From the entries below, copy out all lines holding "binding".

- - - -

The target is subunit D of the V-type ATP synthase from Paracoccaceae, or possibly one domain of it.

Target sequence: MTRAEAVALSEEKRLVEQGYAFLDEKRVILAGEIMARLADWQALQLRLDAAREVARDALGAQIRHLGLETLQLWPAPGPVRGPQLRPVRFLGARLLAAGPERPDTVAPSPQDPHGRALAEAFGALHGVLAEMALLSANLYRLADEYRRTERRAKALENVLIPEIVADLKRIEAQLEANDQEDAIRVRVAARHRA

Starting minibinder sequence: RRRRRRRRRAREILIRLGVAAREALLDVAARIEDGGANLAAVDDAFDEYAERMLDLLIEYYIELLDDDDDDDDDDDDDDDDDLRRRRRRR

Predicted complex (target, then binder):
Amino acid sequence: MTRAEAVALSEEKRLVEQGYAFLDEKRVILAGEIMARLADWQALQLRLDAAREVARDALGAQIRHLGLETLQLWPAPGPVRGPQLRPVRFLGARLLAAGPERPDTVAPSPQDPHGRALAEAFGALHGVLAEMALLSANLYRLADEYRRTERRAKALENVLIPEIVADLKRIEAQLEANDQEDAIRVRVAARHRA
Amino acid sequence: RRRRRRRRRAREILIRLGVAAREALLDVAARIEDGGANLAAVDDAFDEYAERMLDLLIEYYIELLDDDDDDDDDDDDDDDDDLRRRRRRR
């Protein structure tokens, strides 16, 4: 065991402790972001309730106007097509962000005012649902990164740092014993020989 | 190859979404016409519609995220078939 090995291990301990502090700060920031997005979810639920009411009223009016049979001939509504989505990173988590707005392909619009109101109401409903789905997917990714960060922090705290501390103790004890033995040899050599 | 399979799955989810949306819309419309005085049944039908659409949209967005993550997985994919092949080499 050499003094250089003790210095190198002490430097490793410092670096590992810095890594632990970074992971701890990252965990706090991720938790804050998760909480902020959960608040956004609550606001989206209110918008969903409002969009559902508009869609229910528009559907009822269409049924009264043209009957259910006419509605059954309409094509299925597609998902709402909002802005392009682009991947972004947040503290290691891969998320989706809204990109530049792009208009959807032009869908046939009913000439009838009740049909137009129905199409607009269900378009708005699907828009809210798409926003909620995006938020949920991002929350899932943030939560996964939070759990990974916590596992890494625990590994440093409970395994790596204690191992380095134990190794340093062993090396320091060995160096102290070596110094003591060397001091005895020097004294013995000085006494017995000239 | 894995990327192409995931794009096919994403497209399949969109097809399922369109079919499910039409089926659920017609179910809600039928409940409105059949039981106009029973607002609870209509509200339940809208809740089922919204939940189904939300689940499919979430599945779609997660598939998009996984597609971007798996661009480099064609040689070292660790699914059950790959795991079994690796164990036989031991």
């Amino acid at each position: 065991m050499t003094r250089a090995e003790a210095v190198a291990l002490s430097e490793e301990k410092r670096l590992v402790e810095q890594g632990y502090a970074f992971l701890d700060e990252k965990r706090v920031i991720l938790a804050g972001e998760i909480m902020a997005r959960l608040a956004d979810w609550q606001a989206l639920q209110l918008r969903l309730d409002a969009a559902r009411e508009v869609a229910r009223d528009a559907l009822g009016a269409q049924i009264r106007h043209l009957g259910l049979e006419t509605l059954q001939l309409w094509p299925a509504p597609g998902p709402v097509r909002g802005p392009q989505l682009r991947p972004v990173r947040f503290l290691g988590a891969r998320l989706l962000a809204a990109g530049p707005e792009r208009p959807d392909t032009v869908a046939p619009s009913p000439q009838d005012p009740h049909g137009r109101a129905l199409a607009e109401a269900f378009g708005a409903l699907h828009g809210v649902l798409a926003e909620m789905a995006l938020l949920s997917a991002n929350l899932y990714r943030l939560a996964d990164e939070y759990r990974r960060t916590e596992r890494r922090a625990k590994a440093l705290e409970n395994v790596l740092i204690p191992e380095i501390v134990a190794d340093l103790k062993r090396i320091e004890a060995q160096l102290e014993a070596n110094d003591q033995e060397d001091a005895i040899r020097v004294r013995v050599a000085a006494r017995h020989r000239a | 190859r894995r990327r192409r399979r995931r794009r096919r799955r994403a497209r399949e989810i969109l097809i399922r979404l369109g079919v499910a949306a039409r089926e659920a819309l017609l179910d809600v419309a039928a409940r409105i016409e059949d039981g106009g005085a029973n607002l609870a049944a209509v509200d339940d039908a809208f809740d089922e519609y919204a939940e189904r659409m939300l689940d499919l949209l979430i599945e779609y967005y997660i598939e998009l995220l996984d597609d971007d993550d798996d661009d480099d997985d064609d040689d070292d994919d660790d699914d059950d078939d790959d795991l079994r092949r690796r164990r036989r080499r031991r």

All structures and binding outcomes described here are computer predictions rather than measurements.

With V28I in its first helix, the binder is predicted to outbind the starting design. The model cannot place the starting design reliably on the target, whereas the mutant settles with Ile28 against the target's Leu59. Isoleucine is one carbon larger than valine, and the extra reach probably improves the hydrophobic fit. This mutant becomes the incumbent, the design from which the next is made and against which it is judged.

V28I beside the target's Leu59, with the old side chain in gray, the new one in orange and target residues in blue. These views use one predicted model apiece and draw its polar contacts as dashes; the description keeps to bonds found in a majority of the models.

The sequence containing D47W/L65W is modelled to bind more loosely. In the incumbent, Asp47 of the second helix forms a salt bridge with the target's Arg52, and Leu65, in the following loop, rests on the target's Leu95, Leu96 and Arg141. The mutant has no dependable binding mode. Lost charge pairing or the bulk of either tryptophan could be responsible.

- - - -

— Completed task —
All structures and binding outcomes described here are computer predictions rather than measurements.
The sequence containing D47W/L65W is modelled to bind more loosely. In the incumbent, Asp47 of the second helix forms a salt bridge with the target's Arg52, and Leu65, in the following loop, rests on the target's Leu95, Leu96 and Arg141. The mutant has no dependable binding mode. Lost charge pairing or the bulk of either tryptophan could be responsible.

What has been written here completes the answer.